Che alla casa di Cinecittà ormai da tempo non si potesse più accoppiare l’appartenenza al genere reality lo avevamo scritto più volte, soprattutto a proposito di questa edizione del Grande Fratello, piegatosi alla logica della soap, stavolta come mai. Interesse per il gioco e per le eliminazioni marginale quasi fino alla fine, zero avventura e azione, parole e passioni presunte e amplificate all’inverosimile. Puntate quasi monotematiche, cast di medio livello ottimamente plasmato. Temi sociali praticamente assenti, probabilmente protagonisti solo nella quasi certa vittoria di Ferdinando, il coniglio dal cilindro che può creare l’ennesimo alibi d’oro al programma.

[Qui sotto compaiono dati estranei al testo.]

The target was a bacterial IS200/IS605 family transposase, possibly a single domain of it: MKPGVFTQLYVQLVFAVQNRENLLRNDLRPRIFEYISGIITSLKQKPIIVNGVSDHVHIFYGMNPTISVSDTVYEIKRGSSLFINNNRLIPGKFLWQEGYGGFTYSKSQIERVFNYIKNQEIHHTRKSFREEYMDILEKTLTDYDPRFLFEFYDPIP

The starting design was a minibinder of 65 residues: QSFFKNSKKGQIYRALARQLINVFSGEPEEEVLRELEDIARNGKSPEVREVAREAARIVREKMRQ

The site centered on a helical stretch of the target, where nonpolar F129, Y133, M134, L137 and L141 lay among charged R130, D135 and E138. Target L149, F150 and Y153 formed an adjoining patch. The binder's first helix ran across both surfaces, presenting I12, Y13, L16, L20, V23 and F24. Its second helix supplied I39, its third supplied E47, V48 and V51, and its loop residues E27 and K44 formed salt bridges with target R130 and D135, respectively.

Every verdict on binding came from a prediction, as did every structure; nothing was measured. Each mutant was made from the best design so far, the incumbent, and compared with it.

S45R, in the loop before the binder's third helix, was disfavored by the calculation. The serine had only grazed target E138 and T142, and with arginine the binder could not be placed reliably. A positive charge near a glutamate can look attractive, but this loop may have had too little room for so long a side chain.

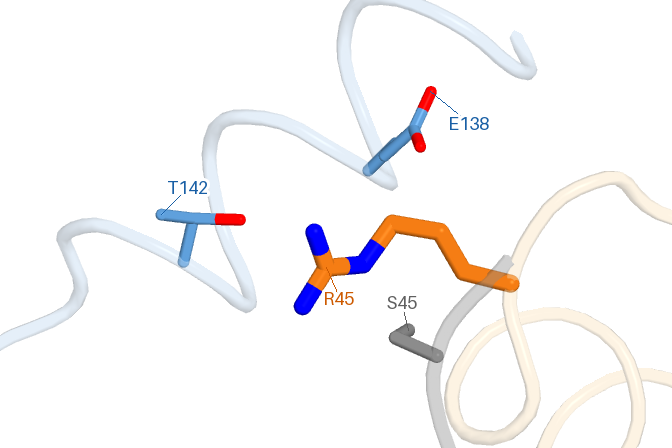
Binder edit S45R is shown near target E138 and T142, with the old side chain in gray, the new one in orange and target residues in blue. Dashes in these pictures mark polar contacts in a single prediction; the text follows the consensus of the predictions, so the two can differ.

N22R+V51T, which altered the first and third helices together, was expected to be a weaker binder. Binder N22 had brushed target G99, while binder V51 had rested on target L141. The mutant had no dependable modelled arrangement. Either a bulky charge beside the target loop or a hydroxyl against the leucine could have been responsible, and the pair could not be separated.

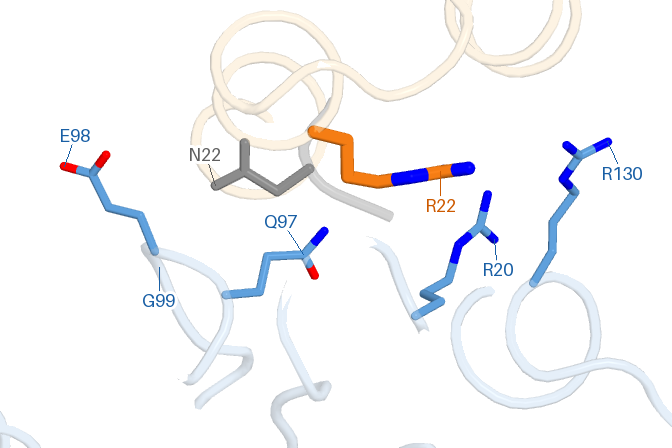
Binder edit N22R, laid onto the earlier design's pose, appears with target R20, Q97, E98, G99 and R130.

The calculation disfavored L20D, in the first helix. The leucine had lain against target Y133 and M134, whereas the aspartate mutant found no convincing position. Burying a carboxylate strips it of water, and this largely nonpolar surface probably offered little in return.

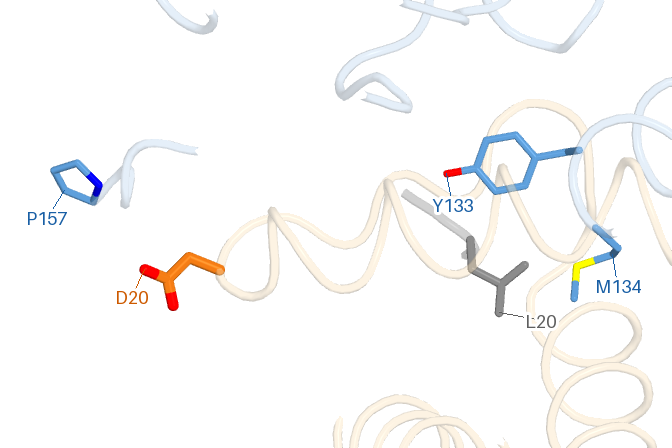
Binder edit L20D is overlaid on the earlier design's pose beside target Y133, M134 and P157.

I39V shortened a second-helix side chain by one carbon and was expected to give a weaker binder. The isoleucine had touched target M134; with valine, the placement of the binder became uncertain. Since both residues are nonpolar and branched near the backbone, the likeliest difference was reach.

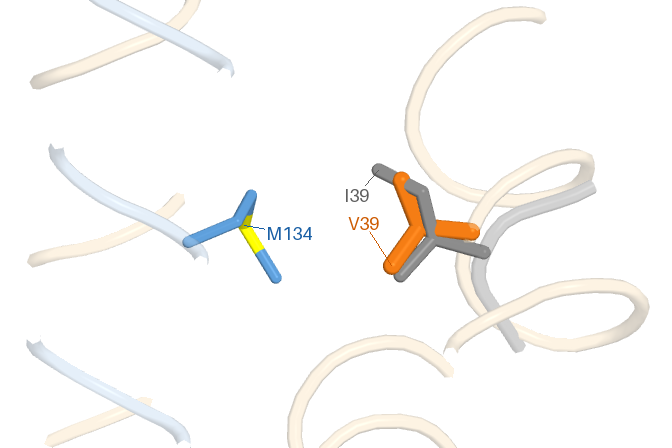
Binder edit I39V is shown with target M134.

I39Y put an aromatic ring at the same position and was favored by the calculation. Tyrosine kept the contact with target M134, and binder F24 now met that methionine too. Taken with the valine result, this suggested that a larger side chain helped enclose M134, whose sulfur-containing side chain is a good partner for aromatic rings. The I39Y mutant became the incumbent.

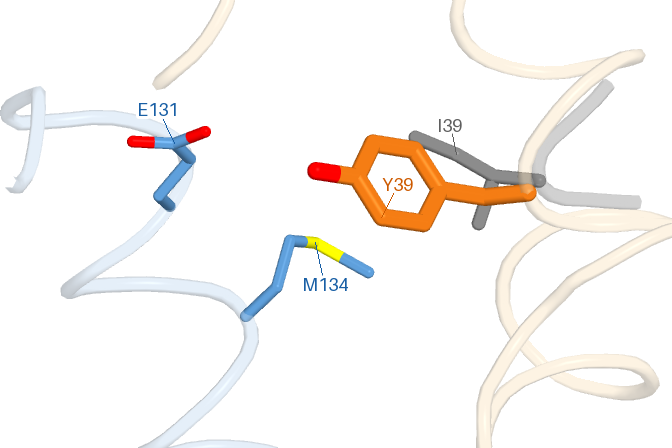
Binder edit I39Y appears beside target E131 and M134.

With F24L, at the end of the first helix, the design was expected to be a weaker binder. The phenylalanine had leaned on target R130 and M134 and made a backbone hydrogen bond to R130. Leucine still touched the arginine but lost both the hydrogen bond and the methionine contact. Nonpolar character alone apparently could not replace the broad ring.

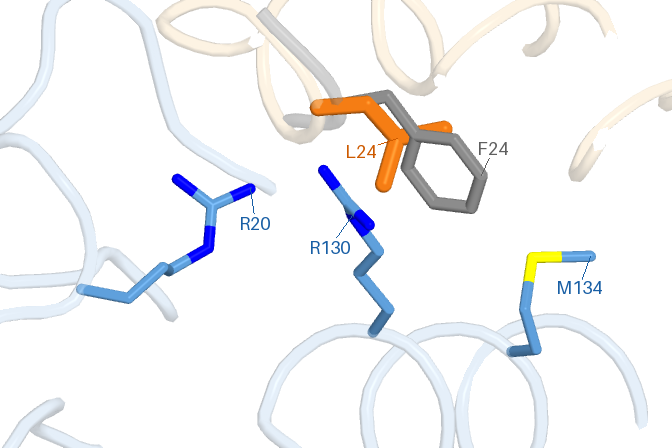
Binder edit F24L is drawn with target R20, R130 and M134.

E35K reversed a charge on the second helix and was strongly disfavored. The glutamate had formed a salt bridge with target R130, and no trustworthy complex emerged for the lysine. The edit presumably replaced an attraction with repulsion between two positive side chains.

La ‘certificazione’ alle nostre riserve sulla possibilità di definirlo ancora come esempio di reality tv arriva proprio da Alfonso Signorini che, con l’autorevolezza di chi è coinvolto in prima persona, in una significativa intervista a Il Giornale, non ha espresso mezzi termini per fotografare la nuova realtà del Gf: “Certo che il Grande Fratello si tratta di una finzione, ma non fa nulla: nessuno crede che ci si possa innamorare di una persona e dopo due settimane di un’altra. L’importante per gli spettatori è la funzione catartica: basta crederci per quelle tre ore di svago.”
Analisi lucidissima, ragionamento che non fa una grinza. Saremmo totalmente concordi con il giudice monocratico del Gf nell’individuarvi quasi una forma postmoderna di tragedia greca se non ci assillasse il dubbio che non proprio tutti gli telespettatori siano riusciti a fare questo scarto critico. E con questo non vogliamo dire che davanti alla tv ci siano solo degli allocchi, ma basta vedere gli attacchi ai nostri post precedenti in cui ridimensionavamo le emozioni della casa per rendersi conto che il meccanismo di fruizione della televisione è maledettemante più complesso.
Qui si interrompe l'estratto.